▽
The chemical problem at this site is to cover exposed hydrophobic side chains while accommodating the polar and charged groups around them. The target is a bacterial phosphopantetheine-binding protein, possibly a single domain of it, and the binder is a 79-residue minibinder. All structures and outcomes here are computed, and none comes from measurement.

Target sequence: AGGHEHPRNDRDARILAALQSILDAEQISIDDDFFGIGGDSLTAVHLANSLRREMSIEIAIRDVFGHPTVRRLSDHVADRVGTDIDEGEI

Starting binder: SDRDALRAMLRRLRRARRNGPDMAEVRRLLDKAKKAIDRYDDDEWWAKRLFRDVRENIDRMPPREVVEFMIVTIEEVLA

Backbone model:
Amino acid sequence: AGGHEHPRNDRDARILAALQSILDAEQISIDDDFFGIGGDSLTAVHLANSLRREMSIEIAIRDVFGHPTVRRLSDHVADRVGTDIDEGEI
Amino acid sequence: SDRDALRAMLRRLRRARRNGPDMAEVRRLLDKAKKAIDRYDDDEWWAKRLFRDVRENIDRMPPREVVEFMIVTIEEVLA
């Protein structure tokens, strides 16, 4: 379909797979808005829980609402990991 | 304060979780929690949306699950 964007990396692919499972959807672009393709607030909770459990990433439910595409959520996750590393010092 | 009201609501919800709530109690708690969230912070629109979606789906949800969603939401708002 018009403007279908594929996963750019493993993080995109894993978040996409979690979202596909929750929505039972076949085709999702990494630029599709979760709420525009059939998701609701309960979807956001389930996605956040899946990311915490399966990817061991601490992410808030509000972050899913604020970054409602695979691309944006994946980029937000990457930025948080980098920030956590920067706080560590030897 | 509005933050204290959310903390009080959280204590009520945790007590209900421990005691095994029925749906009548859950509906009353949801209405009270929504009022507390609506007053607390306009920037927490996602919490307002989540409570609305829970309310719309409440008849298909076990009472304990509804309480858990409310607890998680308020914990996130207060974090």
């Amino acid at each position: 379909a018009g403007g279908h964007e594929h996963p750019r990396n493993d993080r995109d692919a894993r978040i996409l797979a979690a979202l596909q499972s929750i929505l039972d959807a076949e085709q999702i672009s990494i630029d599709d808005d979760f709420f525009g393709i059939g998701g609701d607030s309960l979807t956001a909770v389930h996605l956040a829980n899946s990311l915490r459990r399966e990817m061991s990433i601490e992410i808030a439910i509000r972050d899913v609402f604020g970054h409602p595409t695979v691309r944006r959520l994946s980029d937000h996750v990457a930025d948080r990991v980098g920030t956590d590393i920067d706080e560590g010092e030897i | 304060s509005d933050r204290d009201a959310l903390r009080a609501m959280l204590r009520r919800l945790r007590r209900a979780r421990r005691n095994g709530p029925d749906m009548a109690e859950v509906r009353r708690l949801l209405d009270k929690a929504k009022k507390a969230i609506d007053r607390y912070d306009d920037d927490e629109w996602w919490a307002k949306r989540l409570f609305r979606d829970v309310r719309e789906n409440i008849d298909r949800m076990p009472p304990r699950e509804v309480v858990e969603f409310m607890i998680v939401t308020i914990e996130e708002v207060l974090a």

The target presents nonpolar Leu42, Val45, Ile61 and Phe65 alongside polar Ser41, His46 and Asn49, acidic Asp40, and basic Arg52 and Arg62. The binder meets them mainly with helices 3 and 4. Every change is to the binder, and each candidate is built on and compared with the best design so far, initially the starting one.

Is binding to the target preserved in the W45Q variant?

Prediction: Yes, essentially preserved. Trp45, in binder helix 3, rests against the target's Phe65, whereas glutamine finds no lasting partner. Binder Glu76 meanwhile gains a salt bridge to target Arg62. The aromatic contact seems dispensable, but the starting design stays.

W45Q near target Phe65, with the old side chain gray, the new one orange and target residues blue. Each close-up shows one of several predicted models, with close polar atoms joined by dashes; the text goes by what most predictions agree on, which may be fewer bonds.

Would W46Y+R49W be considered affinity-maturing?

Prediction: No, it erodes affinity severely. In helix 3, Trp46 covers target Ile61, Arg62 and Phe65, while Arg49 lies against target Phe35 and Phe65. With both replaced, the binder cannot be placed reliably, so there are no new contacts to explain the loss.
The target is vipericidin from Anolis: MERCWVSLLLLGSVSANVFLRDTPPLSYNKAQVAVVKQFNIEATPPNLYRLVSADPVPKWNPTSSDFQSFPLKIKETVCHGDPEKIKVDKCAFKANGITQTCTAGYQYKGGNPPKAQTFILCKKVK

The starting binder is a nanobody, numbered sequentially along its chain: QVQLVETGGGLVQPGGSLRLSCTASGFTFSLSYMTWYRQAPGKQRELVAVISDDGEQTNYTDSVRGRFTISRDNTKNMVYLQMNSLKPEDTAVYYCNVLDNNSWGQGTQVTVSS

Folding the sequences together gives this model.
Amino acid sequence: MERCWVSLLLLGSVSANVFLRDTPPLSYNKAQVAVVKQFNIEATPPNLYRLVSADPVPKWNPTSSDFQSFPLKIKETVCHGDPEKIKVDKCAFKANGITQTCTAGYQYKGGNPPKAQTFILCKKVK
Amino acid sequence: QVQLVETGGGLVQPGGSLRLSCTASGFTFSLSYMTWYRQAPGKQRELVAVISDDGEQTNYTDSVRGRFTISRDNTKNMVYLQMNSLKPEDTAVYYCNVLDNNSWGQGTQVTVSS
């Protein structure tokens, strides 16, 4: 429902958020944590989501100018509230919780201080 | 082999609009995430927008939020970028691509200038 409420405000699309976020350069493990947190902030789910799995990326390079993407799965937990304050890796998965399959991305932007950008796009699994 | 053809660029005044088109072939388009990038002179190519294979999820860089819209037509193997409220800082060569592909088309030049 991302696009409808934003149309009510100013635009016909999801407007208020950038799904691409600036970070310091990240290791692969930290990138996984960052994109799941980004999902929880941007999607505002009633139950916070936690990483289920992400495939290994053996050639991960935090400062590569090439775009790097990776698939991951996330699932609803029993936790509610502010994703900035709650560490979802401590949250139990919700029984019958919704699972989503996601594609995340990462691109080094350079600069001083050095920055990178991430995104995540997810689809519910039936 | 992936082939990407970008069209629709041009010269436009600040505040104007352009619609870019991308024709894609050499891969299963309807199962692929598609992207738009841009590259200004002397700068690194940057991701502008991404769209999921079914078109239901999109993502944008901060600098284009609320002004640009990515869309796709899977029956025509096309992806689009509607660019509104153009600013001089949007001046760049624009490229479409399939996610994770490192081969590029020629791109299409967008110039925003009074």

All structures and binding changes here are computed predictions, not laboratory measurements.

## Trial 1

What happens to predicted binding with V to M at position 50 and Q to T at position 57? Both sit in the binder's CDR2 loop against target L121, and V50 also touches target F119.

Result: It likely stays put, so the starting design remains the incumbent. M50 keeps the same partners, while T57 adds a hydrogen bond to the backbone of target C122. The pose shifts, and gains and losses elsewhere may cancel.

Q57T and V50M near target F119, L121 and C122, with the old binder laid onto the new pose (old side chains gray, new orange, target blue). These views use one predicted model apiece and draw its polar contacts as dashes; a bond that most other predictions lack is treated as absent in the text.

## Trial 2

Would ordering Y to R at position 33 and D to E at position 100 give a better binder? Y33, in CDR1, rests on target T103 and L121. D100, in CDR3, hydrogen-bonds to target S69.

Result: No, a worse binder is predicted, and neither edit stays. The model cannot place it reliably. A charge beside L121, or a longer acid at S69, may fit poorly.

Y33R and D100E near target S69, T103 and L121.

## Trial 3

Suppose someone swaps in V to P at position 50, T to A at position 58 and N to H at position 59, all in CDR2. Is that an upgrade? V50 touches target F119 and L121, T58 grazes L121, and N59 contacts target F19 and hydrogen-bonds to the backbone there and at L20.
△
▽
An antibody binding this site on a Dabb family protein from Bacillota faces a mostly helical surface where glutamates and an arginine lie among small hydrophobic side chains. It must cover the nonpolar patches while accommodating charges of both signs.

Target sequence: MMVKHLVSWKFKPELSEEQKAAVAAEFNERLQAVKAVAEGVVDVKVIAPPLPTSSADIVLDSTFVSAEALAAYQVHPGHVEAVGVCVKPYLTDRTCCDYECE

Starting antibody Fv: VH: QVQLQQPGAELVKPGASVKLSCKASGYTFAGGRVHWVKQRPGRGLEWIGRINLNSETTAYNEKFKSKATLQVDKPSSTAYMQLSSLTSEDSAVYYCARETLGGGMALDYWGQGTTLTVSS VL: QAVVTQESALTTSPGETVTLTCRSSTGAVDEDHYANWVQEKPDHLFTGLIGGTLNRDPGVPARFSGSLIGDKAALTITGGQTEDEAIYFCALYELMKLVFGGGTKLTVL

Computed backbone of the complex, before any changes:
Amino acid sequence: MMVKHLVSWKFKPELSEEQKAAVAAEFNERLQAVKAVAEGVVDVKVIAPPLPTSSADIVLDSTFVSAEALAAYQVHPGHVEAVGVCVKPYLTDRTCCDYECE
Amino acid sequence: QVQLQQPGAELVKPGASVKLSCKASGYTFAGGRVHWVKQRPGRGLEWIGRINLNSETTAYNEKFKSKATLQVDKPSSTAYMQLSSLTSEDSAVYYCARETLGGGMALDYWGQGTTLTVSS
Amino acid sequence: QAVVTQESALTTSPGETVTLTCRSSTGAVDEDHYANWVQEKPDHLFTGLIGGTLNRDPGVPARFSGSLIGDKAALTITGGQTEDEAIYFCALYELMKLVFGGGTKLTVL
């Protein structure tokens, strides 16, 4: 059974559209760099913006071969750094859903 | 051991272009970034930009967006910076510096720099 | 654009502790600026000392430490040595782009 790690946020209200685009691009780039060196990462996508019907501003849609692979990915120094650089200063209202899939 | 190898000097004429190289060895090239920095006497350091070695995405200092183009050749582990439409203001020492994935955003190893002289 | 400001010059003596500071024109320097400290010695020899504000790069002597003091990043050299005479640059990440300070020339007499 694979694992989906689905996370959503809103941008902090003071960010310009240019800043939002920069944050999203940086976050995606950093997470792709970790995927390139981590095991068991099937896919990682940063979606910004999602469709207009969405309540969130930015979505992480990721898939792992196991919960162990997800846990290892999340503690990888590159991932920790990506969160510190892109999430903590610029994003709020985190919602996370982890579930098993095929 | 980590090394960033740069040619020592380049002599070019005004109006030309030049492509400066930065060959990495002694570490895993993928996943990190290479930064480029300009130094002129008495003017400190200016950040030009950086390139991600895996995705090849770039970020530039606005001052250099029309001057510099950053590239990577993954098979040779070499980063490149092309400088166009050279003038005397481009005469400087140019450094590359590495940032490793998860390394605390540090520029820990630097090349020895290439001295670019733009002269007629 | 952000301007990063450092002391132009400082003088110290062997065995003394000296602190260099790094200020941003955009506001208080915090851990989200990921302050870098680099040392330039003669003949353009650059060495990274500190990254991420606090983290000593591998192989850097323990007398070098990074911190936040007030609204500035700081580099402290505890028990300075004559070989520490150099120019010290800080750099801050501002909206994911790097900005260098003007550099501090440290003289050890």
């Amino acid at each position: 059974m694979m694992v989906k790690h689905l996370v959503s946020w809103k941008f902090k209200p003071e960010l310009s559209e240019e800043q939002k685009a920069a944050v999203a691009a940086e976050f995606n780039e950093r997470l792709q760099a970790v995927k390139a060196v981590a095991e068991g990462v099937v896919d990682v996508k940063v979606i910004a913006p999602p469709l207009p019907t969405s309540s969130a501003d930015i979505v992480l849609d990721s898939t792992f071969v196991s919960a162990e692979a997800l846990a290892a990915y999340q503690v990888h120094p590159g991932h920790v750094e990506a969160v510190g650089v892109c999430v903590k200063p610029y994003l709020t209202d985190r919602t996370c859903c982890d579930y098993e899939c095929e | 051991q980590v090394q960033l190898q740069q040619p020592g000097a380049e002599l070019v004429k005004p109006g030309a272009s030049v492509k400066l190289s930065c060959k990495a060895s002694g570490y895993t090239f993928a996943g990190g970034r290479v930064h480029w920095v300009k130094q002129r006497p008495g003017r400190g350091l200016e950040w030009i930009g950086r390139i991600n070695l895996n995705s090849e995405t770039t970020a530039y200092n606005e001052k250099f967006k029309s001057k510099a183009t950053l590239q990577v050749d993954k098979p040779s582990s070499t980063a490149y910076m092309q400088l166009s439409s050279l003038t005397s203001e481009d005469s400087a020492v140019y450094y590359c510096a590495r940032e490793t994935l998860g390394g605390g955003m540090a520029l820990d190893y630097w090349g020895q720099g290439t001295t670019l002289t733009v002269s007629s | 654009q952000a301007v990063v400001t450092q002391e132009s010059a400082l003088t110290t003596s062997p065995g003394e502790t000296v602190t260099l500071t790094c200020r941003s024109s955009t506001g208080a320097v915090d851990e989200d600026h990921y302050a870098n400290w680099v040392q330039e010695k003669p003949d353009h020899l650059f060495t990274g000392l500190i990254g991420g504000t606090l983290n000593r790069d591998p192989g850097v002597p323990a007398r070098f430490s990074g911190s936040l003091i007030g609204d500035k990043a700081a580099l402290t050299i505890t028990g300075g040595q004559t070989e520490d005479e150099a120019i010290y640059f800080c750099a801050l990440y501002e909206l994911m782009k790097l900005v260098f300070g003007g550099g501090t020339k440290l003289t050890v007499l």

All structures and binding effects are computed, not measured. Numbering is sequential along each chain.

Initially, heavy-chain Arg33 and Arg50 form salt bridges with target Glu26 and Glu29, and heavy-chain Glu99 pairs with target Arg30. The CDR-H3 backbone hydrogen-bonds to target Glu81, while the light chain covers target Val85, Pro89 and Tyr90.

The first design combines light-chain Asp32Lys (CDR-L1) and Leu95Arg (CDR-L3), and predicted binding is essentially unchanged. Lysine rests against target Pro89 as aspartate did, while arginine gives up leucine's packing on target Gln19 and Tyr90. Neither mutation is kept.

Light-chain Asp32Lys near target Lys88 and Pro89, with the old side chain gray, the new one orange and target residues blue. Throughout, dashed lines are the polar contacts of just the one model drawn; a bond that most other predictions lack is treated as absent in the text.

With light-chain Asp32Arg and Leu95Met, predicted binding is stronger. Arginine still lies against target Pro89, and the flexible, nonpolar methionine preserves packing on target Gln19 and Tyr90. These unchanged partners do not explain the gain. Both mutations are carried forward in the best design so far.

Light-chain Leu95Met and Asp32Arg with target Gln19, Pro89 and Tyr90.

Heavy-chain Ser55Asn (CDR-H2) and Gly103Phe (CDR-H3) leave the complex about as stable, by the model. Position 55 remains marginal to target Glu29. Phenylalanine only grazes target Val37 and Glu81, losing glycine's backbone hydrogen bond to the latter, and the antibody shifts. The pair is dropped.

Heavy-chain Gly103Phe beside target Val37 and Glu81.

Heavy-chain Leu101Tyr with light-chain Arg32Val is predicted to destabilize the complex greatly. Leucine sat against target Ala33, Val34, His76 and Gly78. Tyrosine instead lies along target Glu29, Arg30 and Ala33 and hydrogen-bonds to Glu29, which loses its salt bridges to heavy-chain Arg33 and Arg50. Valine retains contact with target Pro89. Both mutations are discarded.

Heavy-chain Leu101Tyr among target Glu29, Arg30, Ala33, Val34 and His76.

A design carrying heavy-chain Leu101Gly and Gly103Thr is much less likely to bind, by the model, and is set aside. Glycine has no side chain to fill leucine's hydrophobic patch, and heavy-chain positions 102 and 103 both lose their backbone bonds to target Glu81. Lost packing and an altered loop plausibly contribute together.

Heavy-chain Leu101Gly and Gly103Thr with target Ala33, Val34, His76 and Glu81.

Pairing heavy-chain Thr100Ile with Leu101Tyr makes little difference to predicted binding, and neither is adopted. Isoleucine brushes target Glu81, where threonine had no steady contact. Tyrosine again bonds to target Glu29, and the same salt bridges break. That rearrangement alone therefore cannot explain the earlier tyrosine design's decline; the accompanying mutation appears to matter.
△
▶ **Your goal**:
Using the records above, give the number of lines in which the word "QVQLQQPGAELVKPGASVKLSCKASGYTFAGGRVHWVKQRPGRGLEWIGRINLNSETTAYNEKFKSKATLQVDKPSSTAYMQLSSLTSEDSAVYYCARETLGGGMALDYWGQGTTLTVSS" occurs, and nothing else.

▶ **Completed task**:
2